Hiç kimse ırkı (etnik kökeni),
dili, şivesi, dini, mezhebi, tarikatı, ibadet tarzı, siyasi inancı veya başkaca
bir inancı, ulusal kökeni, doğduğu ve/veya büyüdüğü yer (coğrafi kökeni), toplumsal kökeni (köylü
ya da kentli olması), varsıllığı ya da yoksulluğu, engelli olması, cinsiyeti, cinsel
tercihleri veya başkaca bir özelliği itibarıyla yek diğerinden ne daha değerli
ne de daha değersizdir. Bireyi değerli kılan, toplumda ona itibar sağlayan, onu
yücelten nitelikleri aklı, fikri, vicdanı, doğruluğu ve dürüstlüğü (ahde
vefası), çalışkanlığı, kurduğu dostluklar, diğer bireylere sunduğu sevgi,
başkalarına gösterdiği saygı, hasılı topluma yaptığı övgüye değer her türlü
katkıdır. Bundan gayrı kişinin topluma yaptığı herhangi bir katkısı
gözetilmeksizin, mensubu olduğu etnik kökeni, konuştuğu dili, inandığı dini,
taraftarı olduğu siyasi akım, desteklediği futbol kulübü (bunlarla sınırlı olmamak üzere) veya başkaca
herhangi bir sınırlama gözetilerek saygıya
değer görülmesi, kendisine bir değer izafe edilmesi benimsenen kriterinin dışında kalan insanların dışlanması
ve “ötekileştirilmesi” sonucunu doğurur.
“Ötekileştirme” olgusunun nasıl
ortaya çıktığına da değinmek gerekir. Ötekileştirme olgusu sıklıkla demokrasi
geçmişi olmayan ya da henüz batılı anlamda demokratik kriterleri
geliştirememiş, başka bir deyimle az gelişmiş toplumlarda yönetişim sürecinde
bir kısım güruhu etrafına toplayarak iktidarı ele geçirmek ve sonrasında
pekiştirmek amacıyla kullanılır. Bu
bağlamda cemaatçilik, hemşericilik, etnik ve/veya dilsel kökene dayalı siyaset ülkemizde
yaşanan örneklerden bazılarıdır.
“Ötekileştirme”’nin yaşatılması
beraberinde bir lider kültünün de betimlenmesi ve kutsanmasını gerektirir.
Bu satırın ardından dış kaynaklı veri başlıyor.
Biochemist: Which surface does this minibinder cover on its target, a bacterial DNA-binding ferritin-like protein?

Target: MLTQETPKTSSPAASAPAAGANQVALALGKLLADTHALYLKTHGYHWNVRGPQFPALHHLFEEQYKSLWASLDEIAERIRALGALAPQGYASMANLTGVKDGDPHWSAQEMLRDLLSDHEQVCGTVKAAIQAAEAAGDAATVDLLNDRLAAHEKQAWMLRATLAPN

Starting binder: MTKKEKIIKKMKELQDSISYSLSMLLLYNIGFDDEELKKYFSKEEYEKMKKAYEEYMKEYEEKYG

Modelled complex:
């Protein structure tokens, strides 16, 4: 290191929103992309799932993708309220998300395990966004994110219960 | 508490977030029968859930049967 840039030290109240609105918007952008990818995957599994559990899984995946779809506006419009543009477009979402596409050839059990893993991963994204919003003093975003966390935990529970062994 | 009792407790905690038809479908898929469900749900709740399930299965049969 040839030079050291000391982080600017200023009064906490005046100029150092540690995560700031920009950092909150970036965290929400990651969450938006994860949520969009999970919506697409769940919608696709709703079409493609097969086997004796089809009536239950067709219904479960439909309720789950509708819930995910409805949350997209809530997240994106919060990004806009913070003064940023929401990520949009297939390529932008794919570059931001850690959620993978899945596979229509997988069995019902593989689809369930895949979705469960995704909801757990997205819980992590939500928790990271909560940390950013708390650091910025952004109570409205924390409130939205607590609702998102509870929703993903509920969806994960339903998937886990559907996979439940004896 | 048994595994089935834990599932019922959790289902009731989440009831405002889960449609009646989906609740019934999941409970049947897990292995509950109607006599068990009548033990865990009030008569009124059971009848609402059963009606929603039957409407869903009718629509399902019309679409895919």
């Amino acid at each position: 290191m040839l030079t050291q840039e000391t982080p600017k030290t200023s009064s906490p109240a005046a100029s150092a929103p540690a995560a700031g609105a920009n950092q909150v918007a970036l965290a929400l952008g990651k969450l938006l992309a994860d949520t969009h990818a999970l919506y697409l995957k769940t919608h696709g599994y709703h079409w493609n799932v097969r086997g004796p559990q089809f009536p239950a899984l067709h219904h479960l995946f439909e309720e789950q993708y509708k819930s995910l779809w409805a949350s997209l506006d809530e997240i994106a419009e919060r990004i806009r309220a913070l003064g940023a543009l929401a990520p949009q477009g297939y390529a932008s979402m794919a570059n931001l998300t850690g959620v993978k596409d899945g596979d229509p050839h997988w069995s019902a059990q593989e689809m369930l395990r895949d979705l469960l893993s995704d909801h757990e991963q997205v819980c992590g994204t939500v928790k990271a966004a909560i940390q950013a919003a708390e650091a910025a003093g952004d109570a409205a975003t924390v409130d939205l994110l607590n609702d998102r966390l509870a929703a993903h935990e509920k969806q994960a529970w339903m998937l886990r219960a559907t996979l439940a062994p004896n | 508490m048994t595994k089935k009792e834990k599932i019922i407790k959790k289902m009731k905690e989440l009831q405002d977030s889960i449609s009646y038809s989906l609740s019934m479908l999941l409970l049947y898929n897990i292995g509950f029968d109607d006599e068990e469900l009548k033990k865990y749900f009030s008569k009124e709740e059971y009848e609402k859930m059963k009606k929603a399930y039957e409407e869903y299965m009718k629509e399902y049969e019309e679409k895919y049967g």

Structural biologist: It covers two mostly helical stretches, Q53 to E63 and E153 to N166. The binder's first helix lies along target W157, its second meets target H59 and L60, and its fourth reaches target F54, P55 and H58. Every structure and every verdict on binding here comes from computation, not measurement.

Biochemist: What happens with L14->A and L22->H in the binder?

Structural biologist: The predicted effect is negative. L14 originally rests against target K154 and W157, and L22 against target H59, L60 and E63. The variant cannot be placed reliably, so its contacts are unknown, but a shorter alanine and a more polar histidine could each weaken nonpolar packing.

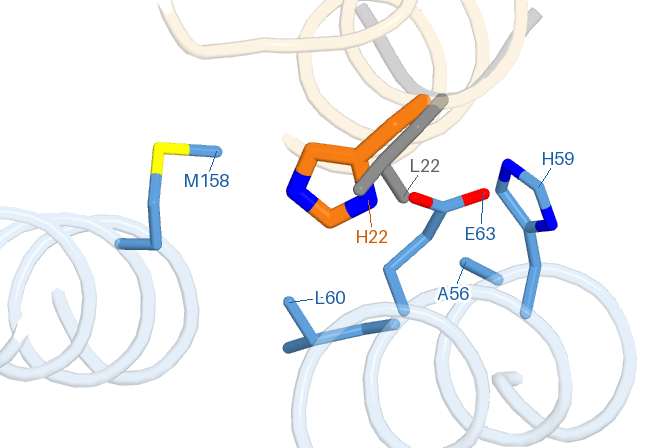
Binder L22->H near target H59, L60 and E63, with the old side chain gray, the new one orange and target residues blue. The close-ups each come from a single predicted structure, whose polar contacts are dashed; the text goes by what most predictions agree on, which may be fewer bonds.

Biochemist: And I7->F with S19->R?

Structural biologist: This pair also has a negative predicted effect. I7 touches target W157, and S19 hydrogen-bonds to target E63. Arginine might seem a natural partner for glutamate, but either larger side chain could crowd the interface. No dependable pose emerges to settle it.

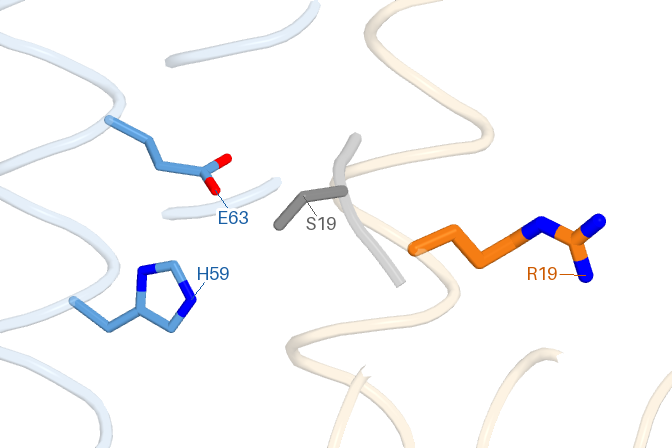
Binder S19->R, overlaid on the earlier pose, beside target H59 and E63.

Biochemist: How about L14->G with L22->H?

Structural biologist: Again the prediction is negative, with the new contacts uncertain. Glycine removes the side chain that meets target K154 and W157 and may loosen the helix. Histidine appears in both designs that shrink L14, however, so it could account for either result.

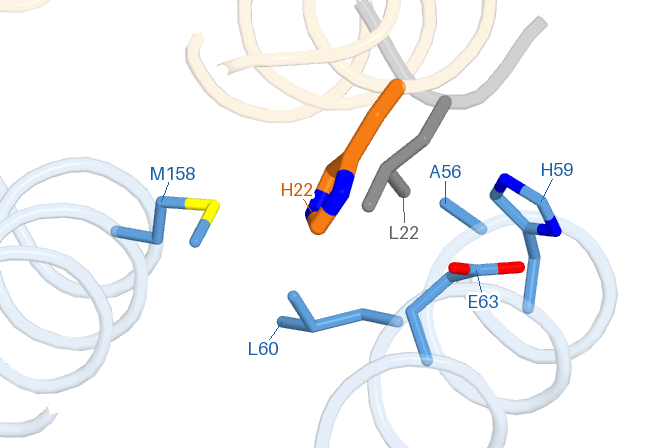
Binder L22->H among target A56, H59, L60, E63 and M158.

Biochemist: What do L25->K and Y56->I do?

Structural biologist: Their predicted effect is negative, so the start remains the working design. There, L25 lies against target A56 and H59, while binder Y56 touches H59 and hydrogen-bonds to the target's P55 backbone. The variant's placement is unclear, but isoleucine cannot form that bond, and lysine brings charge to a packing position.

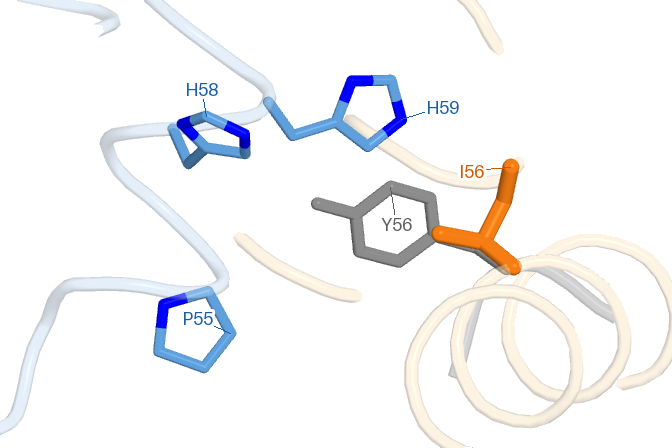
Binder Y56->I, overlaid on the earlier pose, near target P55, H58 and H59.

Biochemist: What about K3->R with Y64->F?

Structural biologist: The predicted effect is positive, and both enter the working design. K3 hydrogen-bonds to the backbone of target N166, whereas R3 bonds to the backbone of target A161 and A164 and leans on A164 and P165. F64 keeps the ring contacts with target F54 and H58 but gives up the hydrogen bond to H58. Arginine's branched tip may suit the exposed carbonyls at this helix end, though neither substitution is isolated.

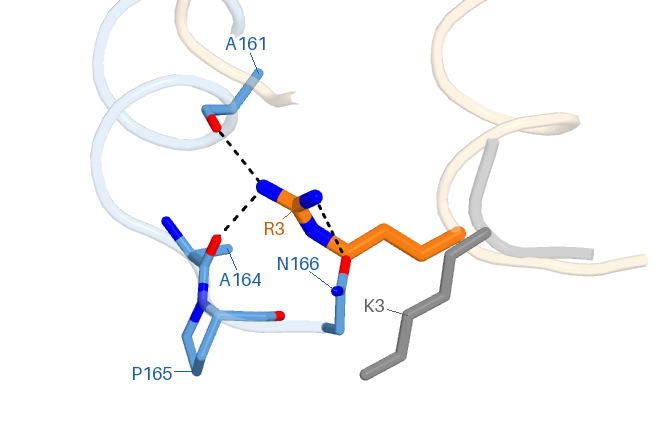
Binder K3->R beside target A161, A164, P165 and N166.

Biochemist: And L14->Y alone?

Cemaatler yönünden şeyhler, hemşehricilik yönünden kanaat önderleri, etnik
ve/veya dilsel kökene dayalı siyaset açısından önder olarak kutsallaştırılanlar buna
örnek kabul edilebilir.
Sonuç olarak “ötekileştirme” olgusu
ortak aklın kullanımı, ortak paydanın yaratılması, adil ve hakça bölüşüm,
fırsat eşitliği gibi kavramlara uzaktır, amacı ile bağdaşmaz.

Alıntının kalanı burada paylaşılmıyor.